Data extracts -

··········

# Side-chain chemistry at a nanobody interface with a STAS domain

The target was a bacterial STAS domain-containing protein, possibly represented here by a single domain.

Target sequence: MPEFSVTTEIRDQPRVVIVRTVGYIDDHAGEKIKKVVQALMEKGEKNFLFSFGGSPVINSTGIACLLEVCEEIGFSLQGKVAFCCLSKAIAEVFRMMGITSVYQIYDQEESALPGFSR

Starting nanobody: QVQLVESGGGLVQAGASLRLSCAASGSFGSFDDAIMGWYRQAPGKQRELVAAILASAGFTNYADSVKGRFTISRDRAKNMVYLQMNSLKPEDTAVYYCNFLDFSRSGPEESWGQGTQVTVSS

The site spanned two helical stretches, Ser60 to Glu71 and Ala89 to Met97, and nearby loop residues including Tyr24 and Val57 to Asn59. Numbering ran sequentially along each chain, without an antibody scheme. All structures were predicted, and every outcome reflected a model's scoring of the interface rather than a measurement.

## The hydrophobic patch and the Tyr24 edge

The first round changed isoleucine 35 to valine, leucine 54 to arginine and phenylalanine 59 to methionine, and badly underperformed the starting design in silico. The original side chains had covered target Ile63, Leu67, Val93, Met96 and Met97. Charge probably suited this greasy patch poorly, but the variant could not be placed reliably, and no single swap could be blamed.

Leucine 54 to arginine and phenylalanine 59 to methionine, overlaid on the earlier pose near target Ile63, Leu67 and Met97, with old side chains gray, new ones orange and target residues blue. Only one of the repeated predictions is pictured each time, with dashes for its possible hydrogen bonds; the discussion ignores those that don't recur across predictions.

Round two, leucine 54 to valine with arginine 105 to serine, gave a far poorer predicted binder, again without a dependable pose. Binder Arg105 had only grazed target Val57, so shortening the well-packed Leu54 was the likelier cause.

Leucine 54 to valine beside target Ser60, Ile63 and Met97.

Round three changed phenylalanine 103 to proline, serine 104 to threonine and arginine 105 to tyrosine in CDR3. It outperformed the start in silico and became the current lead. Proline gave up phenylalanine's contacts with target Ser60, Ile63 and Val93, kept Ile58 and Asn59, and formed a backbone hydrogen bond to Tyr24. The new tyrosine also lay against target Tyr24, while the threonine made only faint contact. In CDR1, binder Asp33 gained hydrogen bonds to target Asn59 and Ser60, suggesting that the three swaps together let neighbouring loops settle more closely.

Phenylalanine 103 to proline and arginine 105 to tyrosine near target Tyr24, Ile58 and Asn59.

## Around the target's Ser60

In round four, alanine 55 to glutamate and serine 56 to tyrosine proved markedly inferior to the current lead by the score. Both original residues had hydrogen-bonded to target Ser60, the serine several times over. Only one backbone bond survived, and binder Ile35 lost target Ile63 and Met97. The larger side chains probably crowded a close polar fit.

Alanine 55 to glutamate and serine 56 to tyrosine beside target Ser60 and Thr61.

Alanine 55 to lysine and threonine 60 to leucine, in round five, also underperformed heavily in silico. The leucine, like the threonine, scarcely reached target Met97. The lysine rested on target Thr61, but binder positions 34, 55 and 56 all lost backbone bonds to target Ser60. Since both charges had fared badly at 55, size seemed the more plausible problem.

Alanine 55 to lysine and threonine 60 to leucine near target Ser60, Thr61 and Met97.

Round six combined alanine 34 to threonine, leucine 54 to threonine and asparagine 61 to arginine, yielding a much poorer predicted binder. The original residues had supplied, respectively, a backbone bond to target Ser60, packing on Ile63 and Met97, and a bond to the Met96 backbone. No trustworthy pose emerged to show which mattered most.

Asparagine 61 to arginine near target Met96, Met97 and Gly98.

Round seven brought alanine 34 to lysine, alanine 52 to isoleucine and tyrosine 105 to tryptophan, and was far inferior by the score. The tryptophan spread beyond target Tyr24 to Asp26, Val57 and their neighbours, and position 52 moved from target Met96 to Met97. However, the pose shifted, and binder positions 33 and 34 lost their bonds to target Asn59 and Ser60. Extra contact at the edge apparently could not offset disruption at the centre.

··········

Required work -
What you return must be the entries, given again word for word.

Response to the task -
# Side-chain chemistry at a nanobody interface with a STAS domain

The target was a bacterial STAS domain-containing protein, possibly represented here by a single domain.

Target sequence: MPEFSVTTEIRDQPRVVIVRTVGYIDDHAGEKIKKVVQALMEKGEKNFLFSFGGSPVINSTGIACLLEVCEEIGFSLQGKVAFCCLSKAIAEVFRMMGITSVYQIYDQEESALPGFSR

Starting nanobody: QVQLVESGGGLVQAGASLRLSCAASGSFGSFDDAIMGWYRQAPGKQRELVAAILASAGFTNYADSVKGRFTISRDRAKNMVYLQMNSLKPEDTAVYYCNFLDFSRSGPEESWGQGTQVTVSS

The site spanned two helical stretches, Ser60 to Glu71 and Ala89 to Met97, and nearby loop residues including Tyr24 and Val57 to Asn59. Numbering ran sequentially along each chain, without an antibody scheme. All structures were predicted, and every outcome reflected a model's scoring of the interface rather than a measurement.

## The hydrophobic patch and the Tyr24 edge

The first round changed isoleucine 35 to valine, leucine 54 to arginine and phenylalanine 59 to methionine, and badly underperformed the starting design in silico. The original side chains had covered target Ile63, Leu67, Val93, Met96 and Met97. Charge probably suited this greasy patch poorly, but the variant could not be placed reliably, and no single swap could be blamed.

Leucine 54 to arginine and phenylalanine 59 to methionine, overlaid on the earlier pose near target Ile63, Leu67 and Met97, with old side chains gray, new ones orange and target residues blue. Only one of the repeated predictions is pictured each time, with dashes for its possible hydrogen bonds; the discussion ignores those that don't recur across predictions.

Round two, leucine 54 to valine with arginine 105 to serine, gave a far poorer predicted binder, again without a dependable pose. Binder Arg105 had only grazed target Val57, so shortening the well-packed Leu54 was the likelier cause.

Leucine 54 to valine beside target Ser60, Ile63 and Met97.

Round three changed phenylalanine 103 to proline, serine 104 to threonine and arginine 105 to tyrosine in CDR3. It outperformed the start in silico and became the current lead. Proline gave up phenylalanine's contacts with target Ser60, Ile63 and Val93, kept Ile58 and Asn59, and formed a backbone hydrogen bond to Tyr24. The new tyrosine also lay against target Tyr24, while the threonine made only faint contact. In CDR1, binder Asp33 gained hydrogen bonds to target Asn59 and Ser60, suggesting that the three swaps together let neighbouring loops settle more closely.

Phenylalanine 103 to proline and arginine 105 to tyrosine near target Tyr24, Ile58 and Asn59.

## Around the target's Ser60

In round four, alanine 55 to glutamate and serine 56 to tyrosine proved markedly inferior to the current lead by the score. Both original residues had hydrogen-bonded to target Ser60, the serine several times over. Only one backbone bond survived, and binder Ile35 lost target Ile63 and Met97. The larger side chains probably crowded a close polar fit.

Alanine 55 to glutamate and serine 56 to tyrosine beside target Ser60 and Thr61.

Alanine 55 to lysine and threonine 60 to leucine, in round five, also underperformed heavily in silico. The leucine, like the threonine, scarcely reached target Met97. The lysine rested on target Thr61, but binder positions 34, 55 and 56 all lost backbone bonds to target Ser60. Since both charges had fared badly at 55, size seemed the more plausible problem.

Alanine 55 to lysine and threonine 60 to leucine near target Ser60, Thr61 and Met97.

Round six combined alanine 34 to threonine, leucine 54 to threonine and asparagine 61 to arginine, yielding a much poorer predicted binder. The original residues had supplied, respectively, a backbone bond to target Ser60, packing on Ile63 and Met97, and a bond to the Met96 backbone. No trustworthy pose emerged to show which mattered most.

Asparagine 61 to arginine near target Met96, Met97 and Gly98.

Round seven brought alanine 34 to lysine, alanine 52 to isoleucine and tyrosine 105 to tryptophan, and was far inferior by the score. The tryptophan spread beyond target Tyr24 to Asp26, Val57 and their neighbours, and position 52 moved from target Met96 to Met97. However, the pose shifted, and binder positions 33 and 34 lost their bonds to target Asn59 and Ser60. Extra contact at the edge apparently could not offset disruption at the centre.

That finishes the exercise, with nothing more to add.